PRENSA

Por Carlos Rozanski *

Se cumplen 35 años de un juicio histórico que significó un hito en la lucha contra la violación masiva de los Derechos Humanos.

Apenas asumido el gobierno de Raúl Alfonsín, el Congreso de la Nación aprobó ese mismo mes de diciembre de 1983, la Ley 23.040 que derogó la ley de “autoamnistía” que había sido dictada por el gobierno militar con el fin de dejar impunes los crímenes cometidos por la sangrienta dictadura.

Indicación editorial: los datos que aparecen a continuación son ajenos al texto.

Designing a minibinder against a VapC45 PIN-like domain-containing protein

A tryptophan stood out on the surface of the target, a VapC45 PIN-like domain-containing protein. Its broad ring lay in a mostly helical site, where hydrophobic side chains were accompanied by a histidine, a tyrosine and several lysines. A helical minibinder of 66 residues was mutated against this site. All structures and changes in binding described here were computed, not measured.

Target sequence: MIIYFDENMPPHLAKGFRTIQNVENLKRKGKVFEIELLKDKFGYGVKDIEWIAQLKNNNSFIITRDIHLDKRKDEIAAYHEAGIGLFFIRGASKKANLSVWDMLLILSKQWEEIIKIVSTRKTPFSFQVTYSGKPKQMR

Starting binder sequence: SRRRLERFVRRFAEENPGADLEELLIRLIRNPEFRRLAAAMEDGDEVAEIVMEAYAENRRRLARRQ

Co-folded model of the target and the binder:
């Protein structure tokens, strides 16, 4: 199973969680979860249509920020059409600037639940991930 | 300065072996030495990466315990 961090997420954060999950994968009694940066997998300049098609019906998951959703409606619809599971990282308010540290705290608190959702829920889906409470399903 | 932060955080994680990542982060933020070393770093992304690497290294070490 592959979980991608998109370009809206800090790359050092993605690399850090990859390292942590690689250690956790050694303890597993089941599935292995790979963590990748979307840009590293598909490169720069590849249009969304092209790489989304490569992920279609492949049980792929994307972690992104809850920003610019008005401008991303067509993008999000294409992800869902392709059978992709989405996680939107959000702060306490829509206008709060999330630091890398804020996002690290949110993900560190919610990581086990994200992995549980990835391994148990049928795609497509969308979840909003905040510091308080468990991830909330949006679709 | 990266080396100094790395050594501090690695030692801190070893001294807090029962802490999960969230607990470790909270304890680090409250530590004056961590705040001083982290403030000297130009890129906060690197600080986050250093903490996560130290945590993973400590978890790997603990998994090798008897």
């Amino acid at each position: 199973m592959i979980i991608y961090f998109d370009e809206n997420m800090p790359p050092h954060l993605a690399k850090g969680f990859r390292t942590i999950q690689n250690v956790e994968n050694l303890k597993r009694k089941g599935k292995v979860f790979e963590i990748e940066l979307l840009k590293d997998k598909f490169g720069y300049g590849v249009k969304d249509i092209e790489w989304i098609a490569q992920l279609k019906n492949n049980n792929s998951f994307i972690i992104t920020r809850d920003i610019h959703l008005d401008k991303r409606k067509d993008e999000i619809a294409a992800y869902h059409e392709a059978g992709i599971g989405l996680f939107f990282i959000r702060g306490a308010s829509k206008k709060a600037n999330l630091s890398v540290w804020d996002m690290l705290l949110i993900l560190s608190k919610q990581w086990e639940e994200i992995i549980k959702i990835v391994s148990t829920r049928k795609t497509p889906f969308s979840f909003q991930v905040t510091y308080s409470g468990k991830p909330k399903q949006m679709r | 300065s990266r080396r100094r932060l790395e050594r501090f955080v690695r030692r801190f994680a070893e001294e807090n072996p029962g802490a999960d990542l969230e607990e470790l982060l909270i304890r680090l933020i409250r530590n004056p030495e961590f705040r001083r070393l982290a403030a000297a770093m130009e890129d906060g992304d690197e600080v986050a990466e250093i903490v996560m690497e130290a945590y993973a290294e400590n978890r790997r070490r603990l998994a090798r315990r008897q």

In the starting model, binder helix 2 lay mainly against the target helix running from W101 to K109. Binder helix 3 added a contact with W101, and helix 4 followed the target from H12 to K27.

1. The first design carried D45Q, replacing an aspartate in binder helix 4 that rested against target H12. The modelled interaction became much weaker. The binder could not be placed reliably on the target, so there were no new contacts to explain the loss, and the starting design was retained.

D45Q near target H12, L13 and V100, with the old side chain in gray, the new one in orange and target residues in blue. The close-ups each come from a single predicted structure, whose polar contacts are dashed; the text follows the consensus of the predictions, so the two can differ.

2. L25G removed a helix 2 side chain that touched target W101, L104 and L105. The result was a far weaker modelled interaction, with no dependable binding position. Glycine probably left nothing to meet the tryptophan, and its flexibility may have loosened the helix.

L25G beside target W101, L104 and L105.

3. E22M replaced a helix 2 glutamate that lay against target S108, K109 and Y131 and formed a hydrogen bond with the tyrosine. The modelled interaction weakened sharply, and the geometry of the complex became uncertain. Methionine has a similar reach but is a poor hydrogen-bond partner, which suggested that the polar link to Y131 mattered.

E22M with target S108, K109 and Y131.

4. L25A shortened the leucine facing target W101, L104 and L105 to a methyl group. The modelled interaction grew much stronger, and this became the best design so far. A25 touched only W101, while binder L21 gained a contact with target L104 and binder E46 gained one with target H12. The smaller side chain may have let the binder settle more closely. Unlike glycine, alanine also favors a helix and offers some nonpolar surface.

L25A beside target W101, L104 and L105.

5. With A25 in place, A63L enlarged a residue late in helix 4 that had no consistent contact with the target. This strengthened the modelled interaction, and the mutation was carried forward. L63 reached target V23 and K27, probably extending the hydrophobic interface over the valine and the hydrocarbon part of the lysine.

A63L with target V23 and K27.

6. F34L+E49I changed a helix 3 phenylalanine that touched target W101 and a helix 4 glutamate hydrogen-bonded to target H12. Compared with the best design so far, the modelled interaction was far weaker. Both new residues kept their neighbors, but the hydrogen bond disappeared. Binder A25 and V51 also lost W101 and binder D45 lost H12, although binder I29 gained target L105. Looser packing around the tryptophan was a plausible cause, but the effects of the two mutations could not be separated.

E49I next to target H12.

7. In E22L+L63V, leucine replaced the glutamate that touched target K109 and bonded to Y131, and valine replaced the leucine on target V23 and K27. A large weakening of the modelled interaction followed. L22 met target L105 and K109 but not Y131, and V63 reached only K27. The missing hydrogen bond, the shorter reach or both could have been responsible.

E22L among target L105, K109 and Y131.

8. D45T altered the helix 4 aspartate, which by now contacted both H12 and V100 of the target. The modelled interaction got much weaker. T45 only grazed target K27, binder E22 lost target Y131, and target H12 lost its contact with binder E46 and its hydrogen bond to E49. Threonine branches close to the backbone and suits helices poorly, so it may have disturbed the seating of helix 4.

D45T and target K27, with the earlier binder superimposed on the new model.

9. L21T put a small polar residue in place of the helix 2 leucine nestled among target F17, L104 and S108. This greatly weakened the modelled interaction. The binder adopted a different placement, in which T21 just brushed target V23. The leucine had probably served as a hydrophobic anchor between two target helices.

En consonancia con esas medidas, en una decisión memorable, el 13 de diciembre de 1983, Alfonsín dictó el Decreto 158/83 que ordenaba someter a juicio sumario ante el Consejo Supremo de las Fuerzas Armadas a los integrantes de la Junta Militar que usurpó el gobierno de la Nación el 24 de marzo de 1976 y a los integrantes de las dos juntas militares subsiguientes.

La esperable dilación y complicidad del organismo castrense, que consideró “inobjetables” las acciones represivas que se pretendían juzgar, abrió las puertas al histórico juicio a las juntas por parte de la justicia civil conocido como “Causa 13”.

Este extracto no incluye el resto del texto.